What have you tried so far?
Please help me to have some proofs of the theorems related to CIRCUMSCRIBABLE QUADRILATERALS.
Here are some of the THEOREMS that needs to be proven;
THEOREM (5): A point is on the angle bisector of the angle if and only if the points is equidistant from the sides of the angle, that is, if and only if the lengths of the perpendicular segments from the point to the sides of the angle are equal.
THEOREM (6): The four angle bisectors of a quadrilateral are concurrent if and only if the quadrilateral is circumscribable.

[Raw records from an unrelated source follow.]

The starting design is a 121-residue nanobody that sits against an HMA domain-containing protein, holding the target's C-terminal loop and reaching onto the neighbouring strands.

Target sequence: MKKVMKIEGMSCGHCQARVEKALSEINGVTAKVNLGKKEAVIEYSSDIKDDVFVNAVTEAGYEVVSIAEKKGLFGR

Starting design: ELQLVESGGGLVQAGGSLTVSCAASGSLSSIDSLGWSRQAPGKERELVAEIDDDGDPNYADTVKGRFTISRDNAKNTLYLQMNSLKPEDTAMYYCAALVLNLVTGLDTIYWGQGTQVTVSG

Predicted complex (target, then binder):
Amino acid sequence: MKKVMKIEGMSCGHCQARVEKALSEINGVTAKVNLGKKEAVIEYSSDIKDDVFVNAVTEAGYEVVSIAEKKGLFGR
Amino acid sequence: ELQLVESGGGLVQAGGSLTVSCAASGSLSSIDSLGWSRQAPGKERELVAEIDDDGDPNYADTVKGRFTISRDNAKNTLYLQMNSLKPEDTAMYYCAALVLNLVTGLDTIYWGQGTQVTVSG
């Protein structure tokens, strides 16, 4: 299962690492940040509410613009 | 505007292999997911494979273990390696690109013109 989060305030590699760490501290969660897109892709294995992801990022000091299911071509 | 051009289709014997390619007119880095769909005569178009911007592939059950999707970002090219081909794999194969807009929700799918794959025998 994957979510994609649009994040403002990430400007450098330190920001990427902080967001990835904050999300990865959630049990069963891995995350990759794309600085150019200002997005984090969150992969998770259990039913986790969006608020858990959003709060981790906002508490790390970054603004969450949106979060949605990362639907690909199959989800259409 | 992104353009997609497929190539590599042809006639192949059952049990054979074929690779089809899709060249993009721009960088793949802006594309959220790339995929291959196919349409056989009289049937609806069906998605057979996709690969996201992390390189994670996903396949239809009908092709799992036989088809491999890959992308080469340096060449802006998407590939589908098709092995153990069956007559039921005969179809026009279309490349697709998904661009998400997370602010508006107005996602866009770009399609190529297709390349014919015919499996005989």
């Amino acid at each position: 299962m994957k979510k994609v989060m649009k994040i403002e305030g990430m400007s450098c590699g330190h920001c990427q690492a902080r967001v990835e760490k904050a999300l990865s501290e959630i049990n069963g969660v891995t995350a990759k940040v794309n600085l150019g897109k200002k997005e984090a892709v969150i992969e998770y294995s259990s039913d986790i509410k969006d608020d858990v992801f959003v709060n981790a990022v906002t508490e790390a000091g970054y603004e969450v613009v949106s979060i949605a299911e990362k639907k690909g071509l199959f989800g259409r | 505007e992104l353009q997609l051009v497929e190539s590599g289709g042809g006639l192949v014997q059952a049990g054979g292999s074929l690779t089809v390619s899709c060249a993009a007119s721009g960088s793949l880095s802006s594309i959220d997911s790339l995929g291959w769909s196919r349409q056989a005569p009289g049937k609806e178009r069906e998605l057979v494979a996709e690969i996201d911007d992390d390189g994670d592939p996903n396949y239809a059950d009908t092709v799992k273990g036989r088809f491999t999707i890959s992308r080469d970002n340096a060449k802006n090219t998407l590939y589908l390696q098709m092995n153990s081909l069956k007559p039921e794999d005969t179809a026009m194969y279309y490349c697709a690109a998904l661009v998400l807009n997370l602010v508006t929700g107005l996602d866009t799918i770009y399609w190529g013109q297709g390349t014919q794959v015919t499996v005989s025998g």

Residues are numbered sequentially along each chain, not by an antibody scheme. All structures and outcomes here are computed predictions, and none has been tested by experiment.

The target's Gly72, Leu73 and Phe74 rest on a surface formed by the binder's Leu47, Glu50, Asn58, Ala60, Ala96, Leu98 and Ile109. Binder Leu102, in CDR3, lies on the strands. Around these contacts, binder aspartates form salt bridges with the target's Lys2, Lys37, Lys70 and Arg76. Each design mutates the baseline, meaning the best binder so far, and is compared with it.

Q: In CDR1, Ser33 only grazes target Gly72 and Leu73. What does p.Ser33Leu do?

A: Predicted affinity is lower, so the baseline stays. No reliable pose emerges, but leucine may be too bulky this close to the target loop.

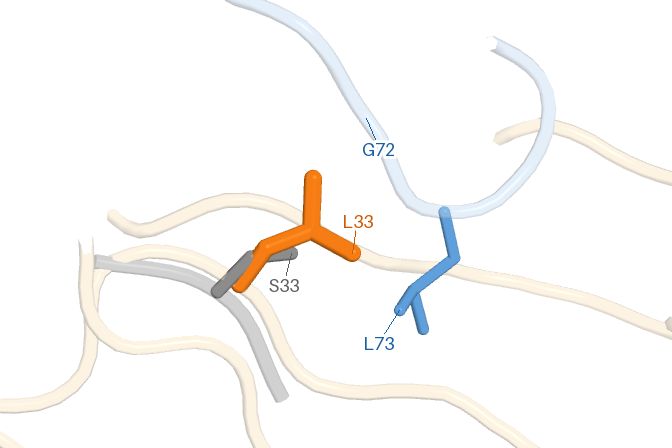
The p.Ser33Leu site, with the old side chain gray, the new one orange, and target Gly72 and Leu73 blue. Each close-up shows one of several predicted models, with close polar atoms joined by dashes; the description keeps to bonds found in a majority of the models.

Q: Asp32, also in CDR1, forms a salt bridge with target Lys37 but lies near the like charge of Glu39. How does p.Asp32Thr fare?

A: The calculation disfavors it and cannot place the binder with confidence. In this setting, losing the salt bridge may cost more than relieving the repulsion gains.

THEOREM (7): A quadrilateral is circumscribable if and only if the incircles of the two triangles formed by a diagonal are tangent to each other.
THEOREM (8): The four sides of a circumscribable quadrilateral intersect the incircles of the two triangles formed by a diagonal of the quadrilateral to form four points, all of which are on a circle taht is concentric with the quadrilateral's inscribed circle.
THANK YOU VERY MUCH AND I HOPE TO SEE THE PROOFS AS SOON AS POSSIBLE. THANK YOU!
If and only if proofs are bidirectional, meaning - you must prove both directions of the implication. Lets say a theorem is like this: Statement A if and only if Statement B. To prove it you need to prove the following two implications
Statement A implies Statement B. (If A, then B)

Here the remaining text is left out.